Where’s Tom Vilsack’s Resignation?
If you haven’t been following the latest tempest in media land, I’ll summarize. A few days ago a video clip of a speech by a Department of Agriculture official Shirley Sherrod hit the blogsphere via biggovernment.com. In the clip, Sherrod spoke of an incident in 1986 where she was struggling with racism — she was asked for a help by a Georgian white farmer and up till that point had been focused on being more engaged in helping black farmers. Naturally, any discrimination of white farmers is sure to be trot out by the “we’re afraid of black people” crowd, and the media storm was on.
The Director of the Department of Agriculture, Tom Vilsack, decided, or maybe it was the White House, that Shirley Sherrod, had to go.

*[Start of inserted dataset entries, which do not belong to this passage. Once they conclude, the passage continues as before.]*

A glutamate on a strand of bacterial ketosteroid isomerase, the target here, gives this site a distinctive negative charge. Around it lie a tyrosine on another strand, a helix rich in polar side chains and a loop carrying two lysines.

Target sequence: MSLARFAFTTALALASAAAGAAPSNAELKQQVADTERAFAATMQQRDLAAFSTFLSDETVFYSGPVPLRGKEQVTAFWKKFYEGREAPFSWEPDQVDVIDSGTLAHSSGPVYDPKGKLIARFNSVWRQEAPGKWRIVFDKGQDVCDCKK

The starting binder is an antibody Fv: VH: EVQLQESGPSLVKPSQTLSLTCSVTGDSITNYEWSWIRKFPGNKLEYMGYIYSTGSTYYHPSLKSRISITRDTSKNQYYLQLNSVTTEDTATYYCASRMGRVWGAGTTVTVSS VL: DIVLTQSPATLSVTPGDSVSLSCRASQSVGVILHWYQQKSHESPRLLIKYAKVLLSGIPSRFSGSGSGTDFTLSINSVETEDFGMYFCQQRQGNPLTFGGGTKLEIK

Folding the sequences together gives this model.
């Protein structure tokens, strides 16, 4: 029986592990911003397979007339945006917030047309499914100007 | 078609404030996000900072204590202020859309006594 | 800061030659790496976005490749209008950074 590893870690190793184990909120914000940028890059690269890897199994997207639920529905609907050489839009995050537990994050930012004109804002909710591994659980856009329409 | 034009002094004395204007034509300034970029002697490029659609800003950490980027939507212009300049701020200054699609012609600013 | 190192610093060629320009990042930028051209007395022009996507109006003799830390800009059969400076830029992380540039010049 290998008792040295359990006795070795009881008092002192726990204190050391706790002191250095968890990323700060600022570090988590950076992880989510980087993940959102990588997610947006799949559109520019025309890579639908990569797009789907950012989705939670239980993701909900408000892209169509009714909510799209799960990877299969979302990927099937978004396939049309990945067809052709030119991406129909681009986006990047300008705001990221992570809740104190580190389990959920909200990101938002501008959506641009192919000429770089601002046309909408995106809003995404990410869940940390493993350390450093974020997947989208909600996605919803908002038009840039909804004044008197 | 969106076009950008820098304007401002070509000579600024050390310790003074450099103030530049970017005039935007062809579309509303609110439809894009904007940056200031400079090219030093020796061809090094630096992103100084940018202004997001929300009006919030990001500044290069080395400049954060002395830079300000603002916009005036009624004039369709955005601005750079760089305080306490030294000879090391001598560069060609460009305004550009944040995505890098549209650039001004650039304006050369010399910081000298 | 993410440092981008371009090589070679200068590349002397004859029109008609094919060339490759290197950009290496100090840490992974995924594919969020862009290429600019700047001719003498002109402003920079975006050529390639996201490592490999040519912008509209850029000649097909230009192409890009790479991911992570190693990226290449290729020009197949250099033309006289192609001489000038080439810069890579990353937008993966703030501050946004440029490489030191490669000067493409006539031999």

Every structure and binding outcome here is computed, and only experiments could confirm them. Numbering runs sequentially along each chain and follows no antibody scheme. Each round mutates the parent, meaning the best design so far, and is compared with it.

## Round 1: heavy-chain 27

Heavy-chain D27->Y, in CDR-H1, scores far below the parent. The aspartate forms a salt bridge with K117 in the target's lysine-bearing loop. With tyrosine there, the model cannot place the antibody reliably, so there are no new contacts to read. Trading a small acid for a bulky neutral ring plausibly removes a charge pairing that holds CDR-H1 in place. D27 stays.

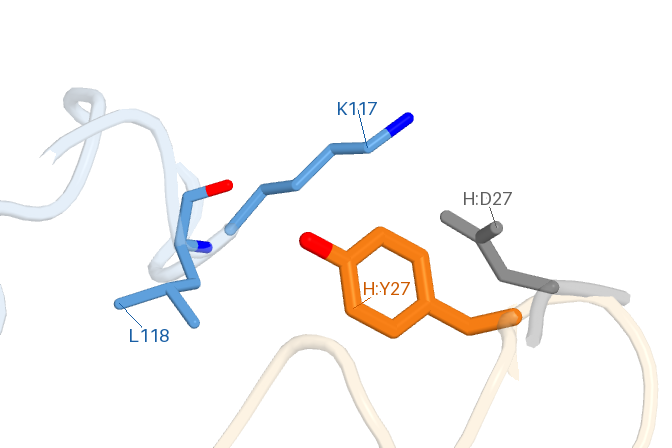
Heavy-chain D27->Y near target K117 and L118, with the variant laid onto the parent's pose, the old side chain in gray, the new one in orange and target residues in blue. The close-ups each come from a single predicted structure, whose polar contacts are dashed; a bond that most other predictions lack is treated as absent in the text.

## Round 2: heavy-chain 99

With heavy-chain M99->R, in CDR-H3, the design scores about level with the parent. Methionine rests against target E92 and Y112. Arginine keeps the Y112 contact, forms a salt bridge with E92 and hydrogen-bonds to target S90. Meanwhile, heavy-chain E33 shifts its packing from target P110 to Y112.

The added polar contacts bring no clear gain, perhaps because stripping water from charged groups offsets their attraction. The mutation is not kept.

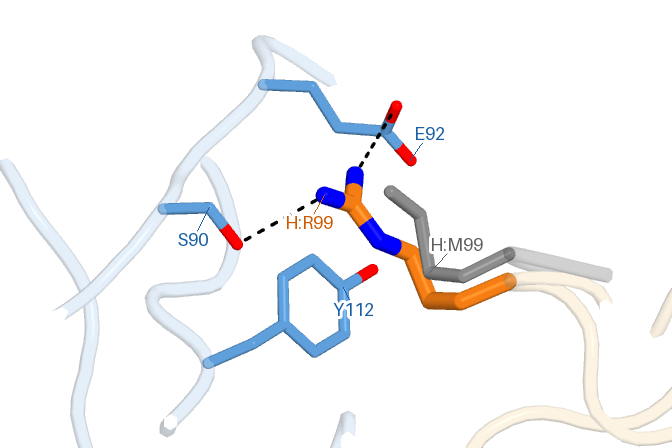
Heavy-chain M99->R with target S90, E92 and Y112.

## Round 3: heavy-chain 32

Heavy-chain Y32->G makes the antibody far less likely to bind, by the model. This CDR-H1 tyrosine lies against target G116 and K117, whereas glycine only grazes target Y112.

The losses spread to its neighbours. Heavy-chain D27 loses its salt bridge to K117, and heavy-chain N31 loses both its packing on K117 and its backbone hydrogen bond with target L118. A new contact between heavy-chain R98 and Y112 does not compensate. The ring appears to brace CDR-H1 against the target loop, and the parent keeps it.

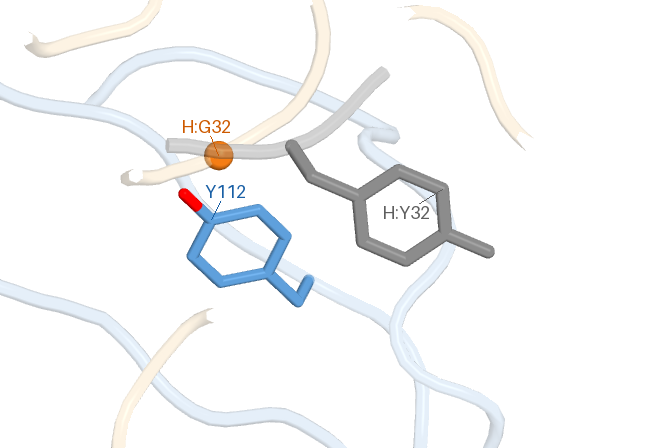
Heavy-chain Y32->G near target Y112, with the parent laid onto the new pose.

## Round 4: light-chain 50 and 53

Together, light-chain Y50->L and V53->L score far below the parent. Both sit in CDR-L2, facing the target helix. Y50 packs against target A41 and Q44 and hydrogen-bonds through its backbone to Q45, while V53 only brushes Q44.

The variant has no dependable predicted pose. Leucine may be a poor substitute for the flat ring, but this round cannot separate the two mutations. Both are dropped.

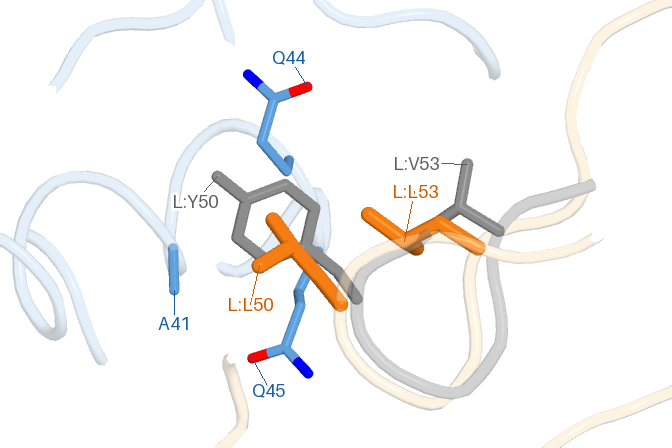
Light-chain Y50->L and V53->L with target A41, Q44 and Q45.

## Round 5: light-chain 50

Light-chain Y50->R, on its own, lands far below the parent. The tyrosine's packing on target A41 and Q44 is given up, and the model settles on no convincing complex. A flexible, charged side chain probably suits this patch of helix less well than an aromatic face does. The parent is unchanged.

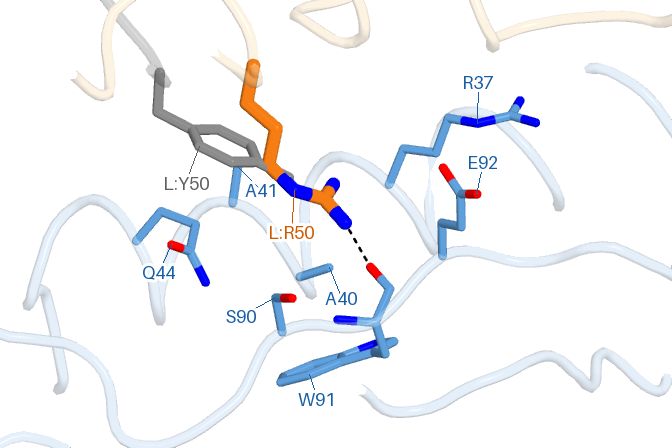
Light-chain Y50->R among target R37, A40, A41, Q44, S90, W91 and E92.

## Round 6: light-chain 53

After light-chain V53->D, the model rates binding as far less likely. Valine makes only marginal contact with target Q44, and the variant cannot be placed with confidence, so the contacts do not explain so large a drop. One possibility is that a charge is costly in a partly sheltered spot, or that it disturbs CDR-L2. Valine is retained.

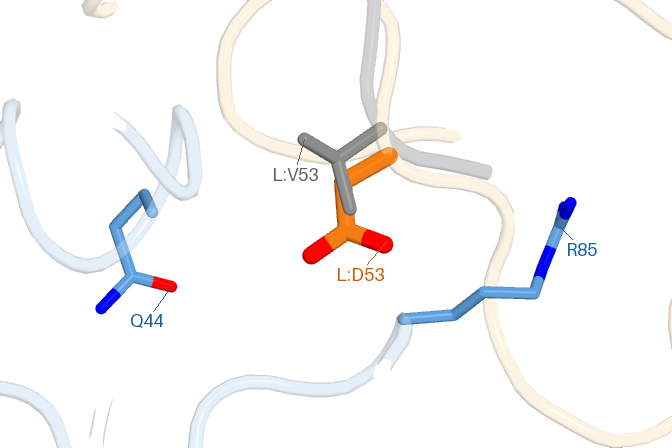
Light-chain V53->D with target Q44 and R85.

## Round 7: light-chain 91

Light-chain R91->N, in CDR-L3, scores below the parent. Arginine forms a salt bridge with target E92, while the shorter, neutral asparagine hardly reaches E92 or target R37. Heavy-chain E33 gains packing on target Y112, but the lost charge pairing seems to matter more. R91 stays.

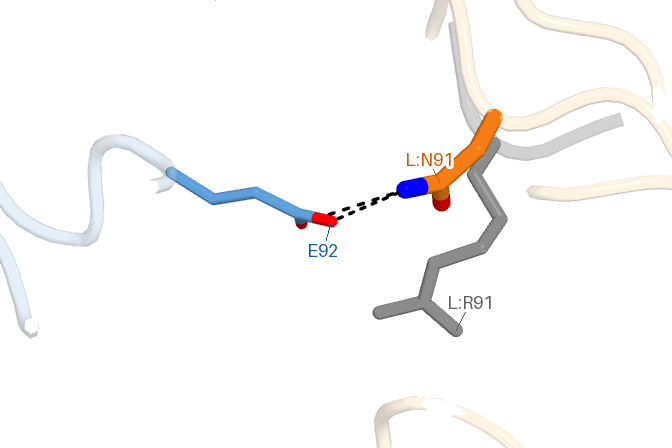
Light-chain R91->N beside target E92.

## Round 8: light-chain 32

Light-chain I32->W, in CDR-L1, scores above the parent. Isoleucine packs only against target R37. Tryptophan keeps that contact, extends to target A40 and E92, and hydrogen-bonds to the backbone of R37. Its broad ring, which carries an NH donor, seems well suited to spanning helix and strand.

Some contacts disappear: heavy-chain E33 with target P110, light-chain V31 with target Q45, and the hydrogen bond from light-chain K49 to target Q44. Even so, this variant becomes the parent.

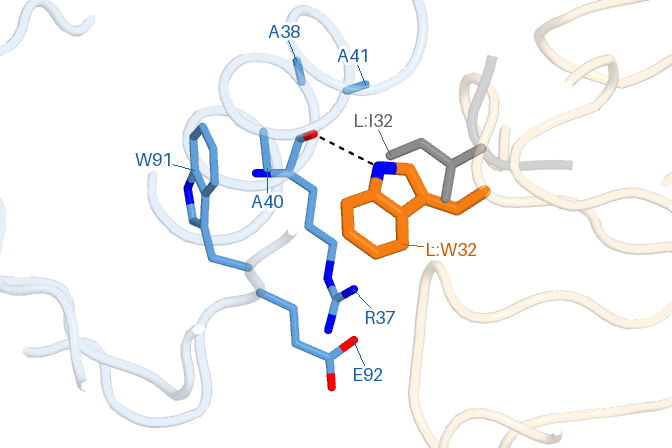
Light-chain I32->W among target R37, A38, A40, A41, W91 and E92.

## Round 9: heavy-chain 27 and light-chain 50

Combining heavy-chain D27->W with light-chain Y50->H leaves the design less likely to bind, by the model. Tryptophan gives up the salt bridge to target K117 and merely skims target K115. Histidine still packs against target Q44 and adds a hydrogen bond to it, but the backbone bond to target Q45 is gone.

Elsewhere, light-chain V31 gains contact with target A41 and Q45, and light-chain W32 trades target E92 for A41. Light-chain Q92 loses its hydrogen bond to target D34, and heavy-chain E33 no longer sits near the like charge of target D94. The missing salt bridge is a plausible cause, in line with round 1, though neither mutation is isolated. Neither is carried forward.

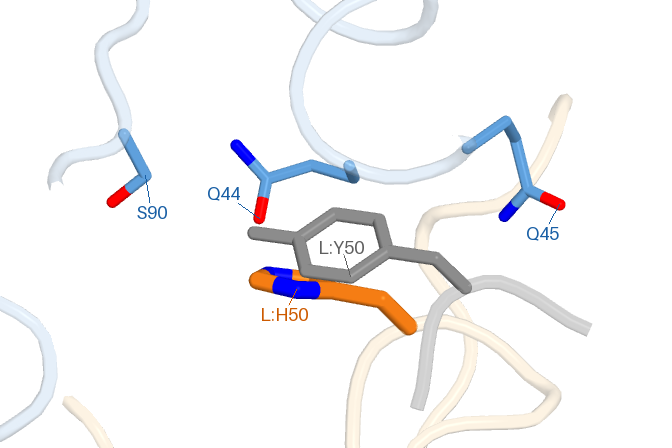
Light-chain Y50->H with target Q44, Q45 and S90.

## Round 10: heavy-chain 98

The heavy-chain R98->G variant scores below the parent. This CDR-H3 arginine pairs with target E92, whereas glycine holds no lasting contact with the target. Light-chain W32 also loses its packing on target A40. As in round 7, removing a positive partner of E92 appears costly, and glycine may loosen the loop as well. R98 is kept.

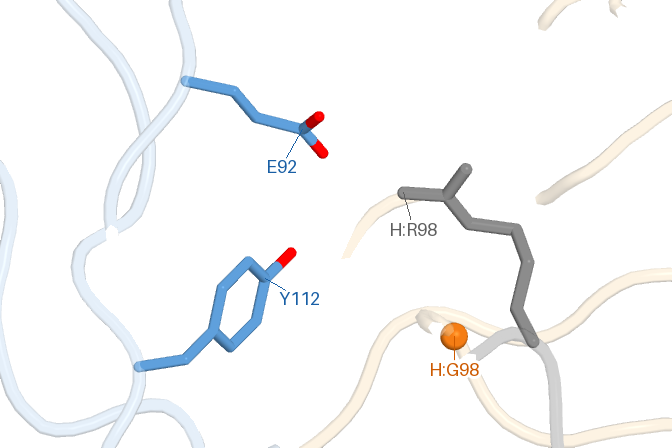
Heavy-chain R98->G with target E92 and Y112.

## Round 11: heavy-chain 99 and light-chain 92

And so she was told to resign, by blackberry, as quickly as possible. Now, asking for someone’s resignation, over remarks made about an incident 24 years ago, immediately without any actual inviestigation is exactly the kind of thing that the whole due process under law thing is supposed to prevent. As it turns out, Sherrod worked, 24 years ago for an organization called, The Federation of Southern Cooperatives/Land Assistance Fund which was charted in 1967 to assist black farmers. So her story, in context, would seem to be a little more interesting even then. And when the entire video got posted, eventually, the context became perfectly clear. Sherrod was speaking of the importance or being of the importance of helping all the poor, because all the poor are in the same boat. The farm family, Richard Spooner, at he heart of the the story, defended Sherrod, and said were it not for her they would have lost their farm, 24 years ago.
And the ensuing media coverage, and interviews with Sherrod have revealed her speech to be exactly that, a speech about helping all the poor not just focusing on race alone.
“Working with him made me see that it’s really about those who have versus those who don’t. They could be black, they could be white, they could be Hispanic. And it made me realize then that I needed to work to help poor people,” she says.
Isn’t this exactly the sort of thing all government officials should be doing? Of course, and for Tom Vilscack to do nothing more than watch a video clip, listen to talking heads, read a few blogs and decide that he needed to ask for Sherrod’s resignation shows that he is extremely unqualified for holding a governmental position.